Across all of Syria, the revolution has spread. Tragically, there now seems to be a Baathist pattern of destroying Sunni villages on the edge of the Alawite heartland, the "frontier" of Alawi-stan in the great agricultural plain of Hama province, below the mountains where the Assad home town of Qardaha stands.

Last Wednesday, for example, two Syrian helicopters attacked the small Sunni town of Haouch, forcing its 7,000 population to run for their lives. For two weeks, Haouch and other small Sunni towns have been shelled; they do indeed contain rebels but there is a growing suspicion – no evidence, mark you – that this is a deliberate policy of the Baath to prepare Syria for partition if Damascus falls. Ominously, this "frontier" of fire matches almost precisely the "State of the Alawites" temporarily created by the post-First World War French mandate which chopped Syria up into mini-nations partly on sectarian lines.
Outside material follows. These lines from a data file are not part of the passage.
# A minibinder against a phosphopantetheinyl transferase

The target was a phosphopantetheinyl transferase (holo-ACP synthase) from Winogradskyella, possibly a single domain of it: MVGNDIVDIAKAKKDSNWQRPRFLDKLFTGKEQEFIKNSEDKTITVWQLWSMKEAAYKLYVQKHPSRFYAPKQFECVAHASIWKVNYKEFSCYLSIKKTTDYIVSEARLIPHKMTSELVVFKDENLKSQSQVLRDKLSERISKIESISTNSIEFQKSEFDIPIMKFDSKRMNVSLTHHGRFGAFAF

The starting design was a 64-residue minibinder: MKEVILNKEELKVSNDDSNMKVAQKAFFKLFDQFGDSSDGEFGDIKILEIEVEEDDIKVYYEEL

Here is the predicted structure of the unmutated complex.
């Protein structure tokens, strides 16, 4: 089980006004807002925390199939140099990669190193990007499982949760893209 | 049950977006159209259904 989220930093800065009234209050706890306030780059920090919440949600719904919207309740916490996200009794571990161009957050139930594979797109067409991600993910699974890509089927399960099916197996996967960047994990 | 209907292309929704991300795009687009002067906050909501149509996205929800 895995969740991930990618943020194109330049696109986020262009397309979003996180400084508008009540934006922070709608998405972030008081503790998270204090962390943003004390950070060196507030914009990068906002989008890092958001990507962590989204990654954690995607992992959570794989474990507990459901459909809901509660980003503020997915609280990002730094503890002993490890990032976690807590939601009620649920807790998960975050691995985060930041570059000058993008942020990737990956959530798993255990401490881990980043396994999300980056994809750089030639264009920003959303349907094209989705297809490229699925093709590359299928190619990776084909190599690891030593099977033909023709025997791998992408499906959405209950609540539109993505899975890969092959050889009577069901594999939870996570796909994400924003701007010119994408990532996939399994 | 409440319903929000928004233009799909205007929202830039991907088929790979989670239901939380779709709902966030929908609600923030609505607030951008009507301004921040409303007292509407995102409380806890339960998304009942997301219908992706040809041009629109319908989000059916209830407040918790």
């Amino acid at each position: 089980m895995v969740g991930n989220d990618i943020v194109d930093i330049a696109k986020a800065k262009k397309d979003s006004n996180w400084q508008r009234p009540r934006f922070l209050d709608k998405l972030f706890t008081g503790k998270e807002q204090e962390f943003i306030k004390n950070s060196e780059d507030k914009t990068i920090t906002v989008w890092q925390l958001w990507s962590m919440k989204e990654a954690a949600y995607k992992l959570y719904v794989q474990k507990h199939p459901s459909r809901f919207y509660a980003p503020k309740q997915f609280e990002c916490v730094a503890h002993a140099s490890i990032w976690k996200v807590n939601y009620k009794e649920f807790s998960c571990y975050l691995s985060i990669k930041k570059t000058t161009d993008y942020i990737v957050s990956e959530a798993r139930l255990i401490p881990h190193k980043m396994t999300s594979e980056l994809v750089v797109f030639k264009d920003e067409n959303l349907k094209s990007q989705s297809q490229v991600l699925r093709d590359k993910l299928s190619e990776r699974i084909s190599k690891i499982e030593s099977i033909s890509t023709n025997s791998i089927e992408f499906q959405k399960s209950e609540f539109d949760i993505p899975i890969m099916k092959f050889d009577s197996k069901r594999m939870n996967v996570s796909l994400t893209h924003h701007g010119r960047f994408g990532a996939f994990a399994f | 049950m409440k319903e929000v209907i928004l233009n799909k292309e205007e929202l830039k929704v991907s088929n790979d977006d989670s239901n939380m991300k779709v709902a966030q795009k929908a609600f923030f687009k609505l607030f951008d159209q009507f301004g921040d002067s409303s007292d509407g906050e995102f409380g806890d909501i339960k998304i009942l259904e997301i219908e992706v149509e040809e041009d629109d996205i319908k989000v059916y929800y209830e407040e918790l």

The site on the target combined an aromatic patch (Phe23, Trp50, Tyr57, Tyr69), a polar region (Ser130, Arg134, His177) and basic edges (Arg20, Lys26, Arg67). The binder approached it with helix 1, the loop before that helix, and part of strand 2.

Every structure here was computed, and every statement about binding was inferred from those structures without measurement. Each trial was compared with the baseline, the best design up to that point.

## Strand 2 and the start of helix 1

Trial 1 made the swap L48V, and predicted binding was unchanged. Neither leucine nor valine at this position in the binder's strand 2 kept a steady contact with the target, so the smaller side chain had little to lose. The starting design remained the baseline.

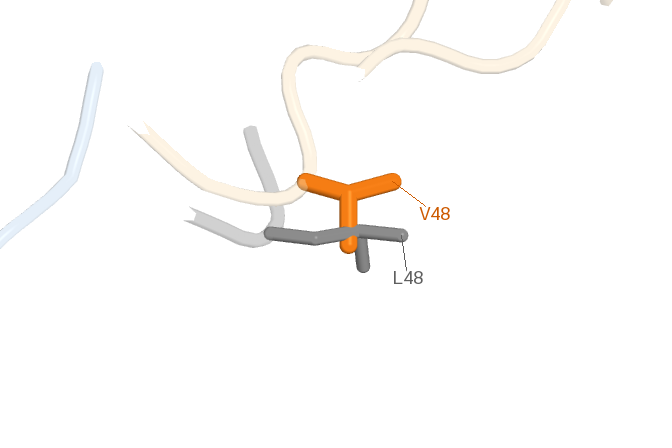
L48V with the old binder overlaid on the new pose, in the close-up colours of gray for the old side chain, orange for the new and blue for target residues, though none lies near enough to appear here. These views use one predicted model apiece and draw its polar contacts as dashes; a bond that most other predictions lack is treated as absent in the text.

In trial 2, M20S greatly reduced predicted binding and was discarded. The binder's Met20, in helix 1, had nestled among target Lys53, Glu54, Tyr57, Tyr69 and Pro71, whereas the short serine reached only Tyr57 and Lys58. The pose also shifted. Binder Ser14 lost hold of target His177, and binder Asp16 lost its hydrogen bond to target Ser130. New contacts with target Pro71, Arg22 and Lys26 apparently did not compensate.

There are equal suspicions, I should add, that the first great Syrian massacre of throat-cutting and executions in the Sunni village of Houla on 25 May might have been a reprisal for the attempted poisoning of Bashar al-Assad's brother-in-law Asef Shawkat, whom the rebels at last cut down in the bombing in Damascus last Wednesday. Others say the attempted poisoning was more recent; but everything that happened – and happens – in Syria is connected.

Take the faint outline of the old French mini-state of the Hauran where Syria's Druze communities now live in growing disharmony with the Assad regime. This month, there was a dangerous outbreak of kidnapping in the region – resolved only after Walid Jumblatt, the Lebanese Druze leader, made a series of phone calls to prominent Druze in Syria. Jumblatt himself has had a friendly-hostile-friendly-hostile-relationship with the Assad family – I may have left out a couple of 'friendlys' and 'hostiles' there – but there is no doubt where he now stands.

Last week, he urged the Druze as well as the Alawites in Syria to join the revolt against the Assad regime. He has even attacked his allies in Moscow, calling Russia's support for Assad "no longer acceptable, morally or politically."

And not without reason does he speak thus. Three Syrian Druze have died in the revolution this month. Majd Zein, a Druze Free Syrian Army member, was killed during an attack on Rastan. Shafiq Shuqayr and Yasser Awwad were executed by the Syrian army when they were discovered to be helping government soldiers to defect in the area of Lajat. Now Jumblatt is calling upon all Alawites to join the rebellion instead of allowing themselves to remain a minority dependent on Assad for their survival. "I say to them that they must say they are Syrians before they are Alawites."

And a final statistic to explain the revolution outside Damascus. Latest figures show that 58 per cent of Syrian's population under 24 years old are unemployed (higher, even, than Egypt), while 48 per cent of the 18-29 year-old age range – a statistic only beaten by Yemen – have no jobs. They do now, of course. Most have joined the Syrian revolt.